If either math or physics is your strength in high school, we can teach you to use that talent to make the world smarter, safer, more efficient, and more high-tech. Electrical Engineering is a useful, lucrative, and often impressive form of applied math. About a fifth of all engineering jobs are in Electrical or Electronics Engineering, so there are lots of different jobs around, but power and telecommunications jobs are probably the obvious fields that hire electrical engineers in the USA.

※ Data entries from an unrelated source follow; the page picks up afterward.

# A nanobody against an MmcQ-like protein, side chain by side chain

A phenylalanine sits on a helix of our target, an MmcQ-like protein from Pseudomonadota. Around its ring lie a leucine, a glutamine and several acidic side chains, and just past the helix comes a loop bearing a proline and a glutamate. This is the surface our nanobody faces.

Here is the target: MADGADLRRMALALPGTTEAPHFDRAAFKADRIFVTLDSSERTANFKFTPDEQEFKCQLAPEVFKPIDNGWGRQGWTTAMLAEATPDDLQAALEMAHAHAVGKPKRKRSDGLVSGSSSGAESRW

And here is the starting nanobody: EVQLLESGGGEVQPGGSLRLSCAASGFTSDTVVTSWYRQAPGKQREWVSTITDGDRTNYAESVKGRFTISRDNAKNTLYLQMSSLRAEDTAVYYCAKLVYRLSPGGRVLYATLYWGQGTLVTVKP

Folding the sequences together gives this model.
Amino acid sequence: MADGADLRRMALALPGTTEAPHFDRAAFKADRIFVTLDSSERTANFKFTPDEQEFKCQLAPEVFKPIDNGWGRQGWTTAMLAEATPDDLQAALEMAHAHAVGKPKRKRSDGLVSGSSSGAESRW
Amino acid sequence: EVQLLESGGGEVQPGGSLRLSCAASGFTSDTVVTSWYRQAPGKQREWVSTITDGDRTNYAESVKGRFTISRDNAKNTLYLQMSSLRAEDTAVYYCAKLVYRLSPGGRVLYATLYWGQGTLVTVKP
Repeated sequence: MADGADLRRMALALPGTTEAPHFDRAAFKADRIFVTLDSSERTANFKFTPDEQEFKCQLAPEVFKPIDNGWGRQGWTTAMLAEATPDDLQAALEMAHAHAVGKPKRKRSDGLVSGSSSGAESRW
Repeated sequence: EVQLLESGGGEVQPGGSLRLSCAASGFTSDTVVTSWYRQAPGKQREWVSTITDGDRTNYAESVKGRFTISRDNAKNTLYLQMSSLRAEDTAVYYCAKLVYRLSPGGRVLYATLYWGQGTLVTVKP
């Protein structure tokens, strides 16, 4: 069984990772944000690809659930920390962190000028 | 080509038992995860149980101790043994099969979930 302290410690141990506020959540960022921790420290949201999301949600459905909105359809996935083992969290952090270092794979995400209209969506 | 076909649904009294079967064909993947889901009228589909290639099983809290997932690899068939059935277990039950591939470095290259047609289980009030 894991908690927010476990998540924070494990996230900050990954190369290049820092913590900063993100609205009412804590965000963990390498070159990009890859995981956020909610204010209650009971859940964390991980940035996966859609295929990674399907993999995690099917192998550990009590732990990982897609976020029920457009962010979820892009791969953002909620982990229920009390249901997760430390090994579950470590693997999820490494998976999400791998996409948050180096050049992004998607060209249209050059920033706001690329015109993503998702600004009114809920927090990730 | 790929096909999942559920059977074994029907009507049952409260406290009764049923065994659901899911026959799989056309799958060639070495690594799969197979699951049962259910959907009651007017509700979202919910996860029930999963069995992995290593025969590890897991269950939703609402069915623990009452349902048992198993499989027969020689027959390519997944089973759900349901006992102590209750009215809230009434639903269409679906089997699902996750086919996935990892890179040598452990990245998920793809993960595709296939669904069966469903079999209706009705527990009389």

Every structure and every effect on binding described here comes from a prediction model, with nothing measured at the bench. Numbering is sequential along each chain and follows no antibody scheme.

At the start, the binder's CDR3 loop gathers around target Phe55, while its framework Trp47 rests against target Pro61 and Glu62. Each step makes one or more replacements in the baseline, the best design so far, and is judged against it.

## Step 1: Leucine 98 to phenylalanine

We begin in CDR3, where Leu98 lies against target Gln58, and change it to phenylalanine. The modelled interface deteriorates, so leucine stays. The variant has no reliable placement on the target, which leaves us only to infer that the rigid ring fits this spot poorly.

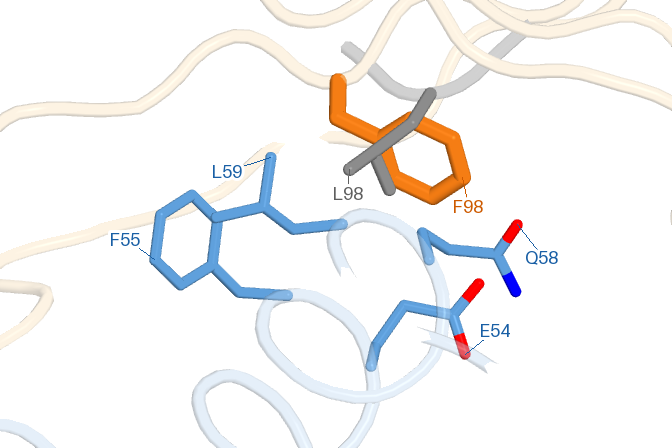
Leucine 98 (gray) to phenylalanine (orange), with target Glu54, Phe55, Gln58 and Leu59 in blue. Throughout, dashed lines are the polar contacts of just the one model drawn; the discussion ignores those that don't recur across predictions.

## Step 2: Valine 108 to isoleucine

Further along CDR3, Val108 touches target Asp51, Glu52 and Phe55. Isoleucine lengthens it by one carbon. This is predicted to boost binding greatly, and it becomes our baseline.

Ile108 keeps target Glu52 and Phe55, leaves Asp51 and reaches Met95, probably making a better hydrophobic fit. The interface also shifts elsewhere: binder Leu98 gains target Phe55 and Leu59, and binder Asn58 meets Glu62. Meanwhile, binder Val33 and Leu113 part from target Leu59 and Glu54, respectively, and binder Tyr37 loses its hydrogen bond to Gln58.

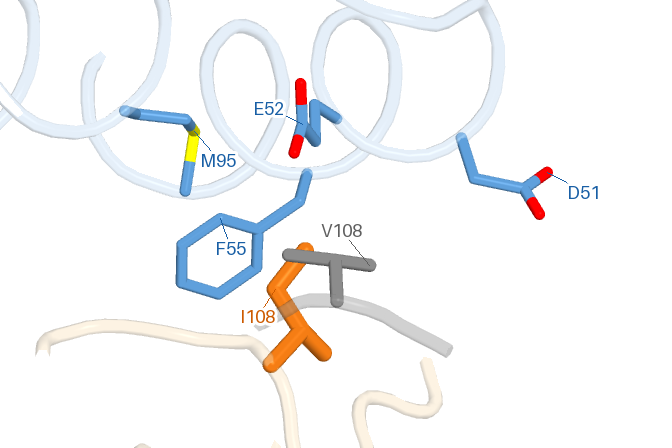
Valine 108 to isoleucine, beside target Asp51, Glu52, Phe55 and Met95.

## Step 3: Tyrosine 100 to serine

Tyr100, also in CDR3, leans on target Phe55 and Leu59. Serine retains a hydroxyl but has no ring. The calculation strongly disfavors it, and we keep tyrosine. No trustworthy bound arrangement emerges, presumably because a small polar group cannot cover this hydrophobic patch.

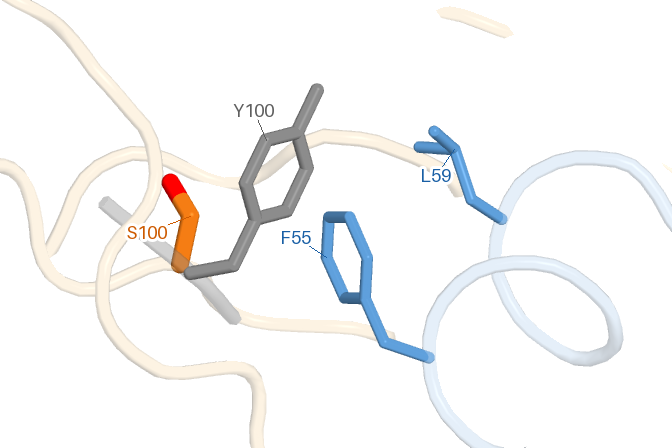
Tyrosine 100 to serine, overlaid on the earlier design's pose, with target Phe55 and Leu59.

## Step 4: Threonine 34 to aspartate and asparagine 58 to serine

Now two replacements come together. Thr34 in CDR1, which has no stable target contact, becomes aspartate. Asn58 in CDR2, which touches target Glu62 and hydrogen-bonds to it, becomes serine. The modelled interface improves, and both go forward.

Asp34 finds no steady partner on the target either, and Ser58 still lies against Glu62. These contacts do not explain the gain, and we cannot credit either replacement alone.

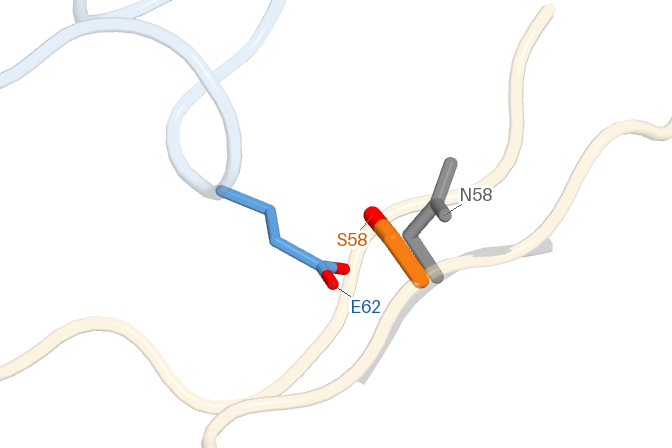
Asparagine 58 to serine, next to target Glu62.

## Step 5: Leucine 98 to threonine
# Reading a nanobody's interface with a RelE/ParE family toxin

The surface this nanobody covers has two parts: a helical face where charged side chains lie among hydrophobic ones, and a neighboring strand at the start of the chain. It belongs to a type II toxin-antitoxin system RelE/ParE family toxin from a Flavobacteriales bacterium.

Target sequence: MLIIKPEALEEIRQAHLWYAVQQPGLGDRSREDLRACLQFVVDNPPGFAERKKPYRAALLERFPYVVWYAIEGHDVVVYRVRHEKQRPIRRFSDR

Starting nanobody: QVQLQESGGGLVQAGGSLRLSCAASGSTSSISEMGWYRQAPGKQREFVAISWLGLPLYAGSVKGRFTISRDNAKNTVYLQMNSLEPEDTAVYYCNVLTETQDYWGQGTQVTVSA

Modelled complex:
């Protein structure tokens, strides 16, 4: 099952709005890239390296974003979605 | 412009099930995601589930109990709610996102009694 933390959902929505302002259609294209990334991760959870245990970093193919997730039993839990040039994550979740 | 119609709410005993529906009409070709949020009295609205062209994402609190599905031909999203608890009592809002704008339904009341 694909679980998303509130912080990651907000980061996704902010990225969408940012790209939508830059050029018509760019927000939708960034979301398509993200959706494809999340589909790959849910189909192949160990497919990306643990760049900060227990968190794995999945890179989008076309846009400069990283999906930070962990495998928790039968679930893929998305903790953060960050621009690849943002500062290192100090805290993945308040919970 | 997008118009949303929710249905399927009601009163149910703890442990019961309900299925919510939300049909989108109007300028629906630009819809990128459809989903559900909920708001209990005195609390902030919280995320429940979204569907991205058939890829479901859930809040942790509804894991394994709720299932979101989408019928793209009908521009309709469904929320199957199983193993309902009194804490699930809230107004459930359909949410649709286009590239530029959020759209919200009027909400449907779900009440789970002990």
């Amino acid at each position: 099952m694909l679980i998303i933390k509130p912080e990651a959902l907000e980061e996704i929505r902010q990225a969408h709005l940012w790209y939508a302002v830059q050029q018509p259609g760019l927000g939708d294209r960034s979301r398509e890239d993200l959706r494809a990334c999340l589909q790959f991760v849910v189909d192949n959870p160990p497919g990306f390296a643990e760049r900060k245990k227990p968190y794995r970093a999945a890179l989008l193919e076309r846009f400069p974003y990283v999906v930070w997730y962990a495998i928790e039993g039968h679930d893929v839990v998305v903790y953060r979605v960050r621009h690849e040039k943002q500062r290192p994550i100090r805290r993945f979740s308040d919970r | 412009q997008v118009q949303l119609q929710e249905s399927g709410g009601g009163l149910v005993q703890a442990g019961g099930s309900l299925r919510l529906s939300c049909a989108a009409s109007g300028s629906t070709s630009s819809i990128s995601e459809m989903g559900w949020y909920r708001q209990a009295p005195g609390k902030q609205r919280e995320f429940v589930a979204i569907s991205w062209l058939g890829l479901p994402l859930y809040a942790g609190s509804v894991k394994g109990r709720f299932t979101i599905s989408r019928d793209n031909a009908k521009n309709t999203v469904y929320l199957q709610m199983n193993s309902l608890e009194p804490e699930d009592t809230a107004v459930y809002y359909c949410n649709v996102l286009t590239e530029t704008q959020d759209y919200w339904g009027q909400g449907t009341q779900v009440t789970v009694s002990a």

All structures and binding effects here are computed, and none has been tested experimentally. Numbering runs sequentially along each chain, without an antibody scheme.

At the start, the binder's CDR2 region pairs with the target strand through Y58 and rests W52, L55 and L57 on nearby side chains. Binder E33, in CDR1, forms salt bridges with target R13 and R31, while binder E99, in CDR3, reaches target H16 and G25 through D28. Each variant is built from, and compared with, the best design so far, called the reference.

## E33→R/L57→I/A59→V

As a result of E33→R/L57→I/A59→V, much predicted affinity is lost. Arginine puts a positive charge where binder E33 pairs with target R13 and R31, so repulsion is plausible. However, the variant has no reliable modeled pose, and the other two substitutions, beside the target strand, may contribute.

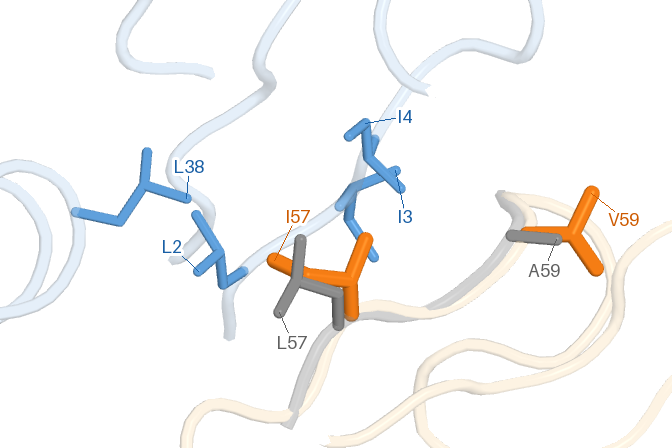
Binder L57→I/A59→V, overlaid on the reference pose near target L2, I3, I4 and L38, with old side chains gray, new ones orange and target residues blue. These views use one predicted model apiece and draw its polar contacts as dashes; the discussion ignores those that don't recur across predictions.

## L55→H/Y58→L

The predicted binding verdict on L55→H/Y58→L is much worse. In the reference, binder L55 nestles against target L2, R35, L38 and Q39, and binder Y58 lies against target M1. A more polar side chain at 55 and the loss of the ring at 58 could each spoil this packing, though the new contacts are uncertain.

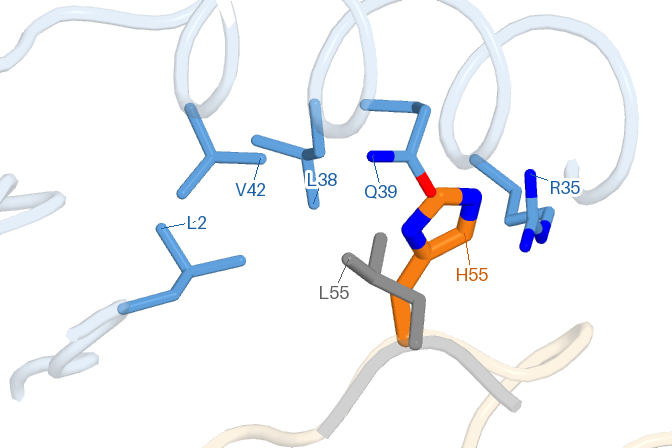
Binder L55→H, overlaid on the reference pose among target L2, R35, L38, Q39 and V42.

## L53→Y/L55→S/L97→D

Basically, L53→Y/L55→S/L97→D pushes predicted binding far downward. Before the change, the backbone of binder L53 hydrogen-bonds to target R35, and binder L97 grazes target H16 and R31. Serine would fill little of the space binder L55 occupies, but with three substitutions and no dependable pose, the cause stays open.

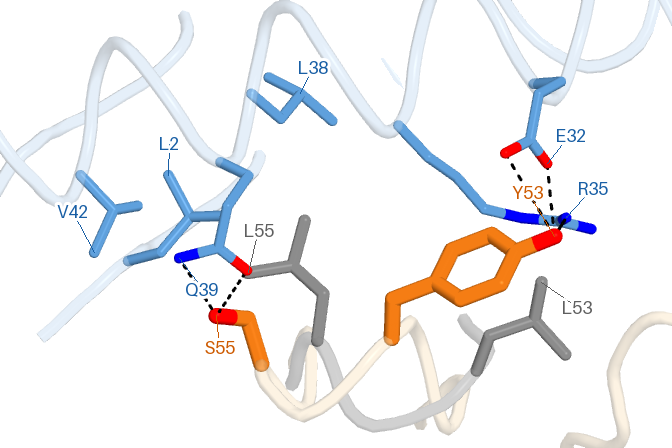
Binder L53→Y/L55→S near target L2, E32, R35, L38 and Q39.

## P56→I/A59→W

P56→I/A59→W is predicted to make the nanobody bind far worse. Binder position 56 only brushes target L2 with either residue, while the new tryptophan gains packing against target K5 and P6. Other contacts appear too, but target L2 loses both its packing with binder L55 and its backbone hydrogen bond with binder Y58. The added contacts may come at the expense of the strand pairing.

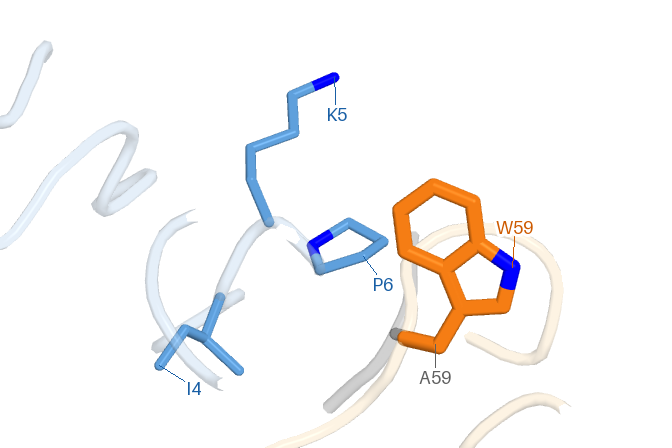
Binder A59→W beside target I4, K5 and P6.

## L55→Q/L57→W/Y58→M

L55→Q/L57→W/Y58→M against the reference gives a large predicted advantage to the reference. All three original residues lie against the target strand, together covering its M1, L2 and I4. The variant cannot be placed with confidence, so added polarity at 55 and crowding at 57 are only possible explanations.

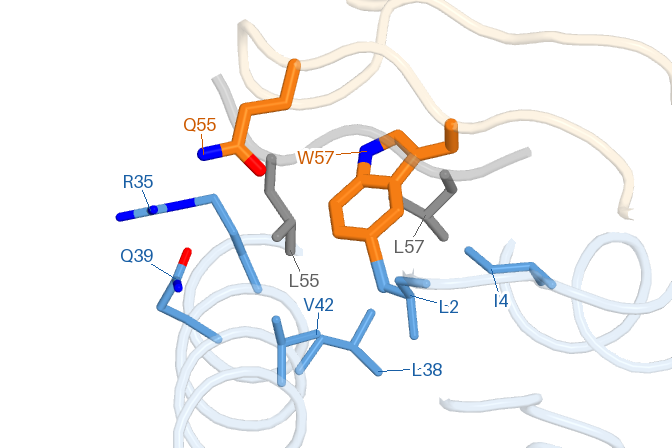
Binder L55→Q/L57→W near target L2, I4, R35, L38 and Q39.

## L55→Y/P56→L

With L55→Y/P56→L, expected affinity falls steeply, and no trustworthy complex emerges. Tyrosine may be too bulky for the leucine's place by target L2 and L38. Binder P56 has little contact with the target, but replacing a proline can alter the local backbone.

At Tri-State University, we have courses that teach you to think like an engineer, and first-rate labs to develop your hands-on skills. Most of all, we have professors who are experts both in the state-of-the-art and in teaching. Dr. Steve Carr is our power and motors expert, and he both teaches and supervises labs for students with a special interest in the motors and generators that operate hybrid cars and wind power generators. Dr. Larry Samuelson is our electronics professor, who teaches courses that have his students building radio-frequency systems. Dr. Bob Whelchel teaches signals and design, showing his students how to choose and design the signals that you will send from antenna to antenna. These courses are small enough (usually about ten students in each) to provide you the personal attention you deserve from a Ph. D. at every stage of your work.

Most of our students go to work straight out of college commanding good salaries (the federal government says starting salaries average just under $52 000, and TSU grads are in this category). In fact, many have jobs lined upon before graduation. However, some go on to graduate school to get a Master's or Ph. D in Electrical Engineering; we've sent students to graduate schools as far away as Reno, Nevada and Baltimore, Maryland, and as close as West Lafayette, Indiana. Career jobs and summer jobs include power engineering with motor makers and construction firms, telecommunications at Sprint, ITT or electronics work at machinery makers like John Deere and Cummins, among others.

Program Strengths:
Our department emphasizes learning through creating and testing student ideas in lab. Fundamental concepts and vocabulary are best retained when they come to life. We don't cut corners! We believe our students learn more concepts more thoroughly because of labs - projects aren't a way out of learning, but a way into it.

Co-operative Education and Internship:
We encourage, but do not require, co-operative education. We strongly encourage internship work in the major over the summer, or a summer Research Experience at a big state school (usually funded by the National Science Foundation). This way you will benefit from the close-knit learning environment here, and also learn from the wider resources of big institutions. These experiences also help (a lot) with your job search. The department faculty do offer you help in your job search, but we do not take over the responsibility of finding you a job.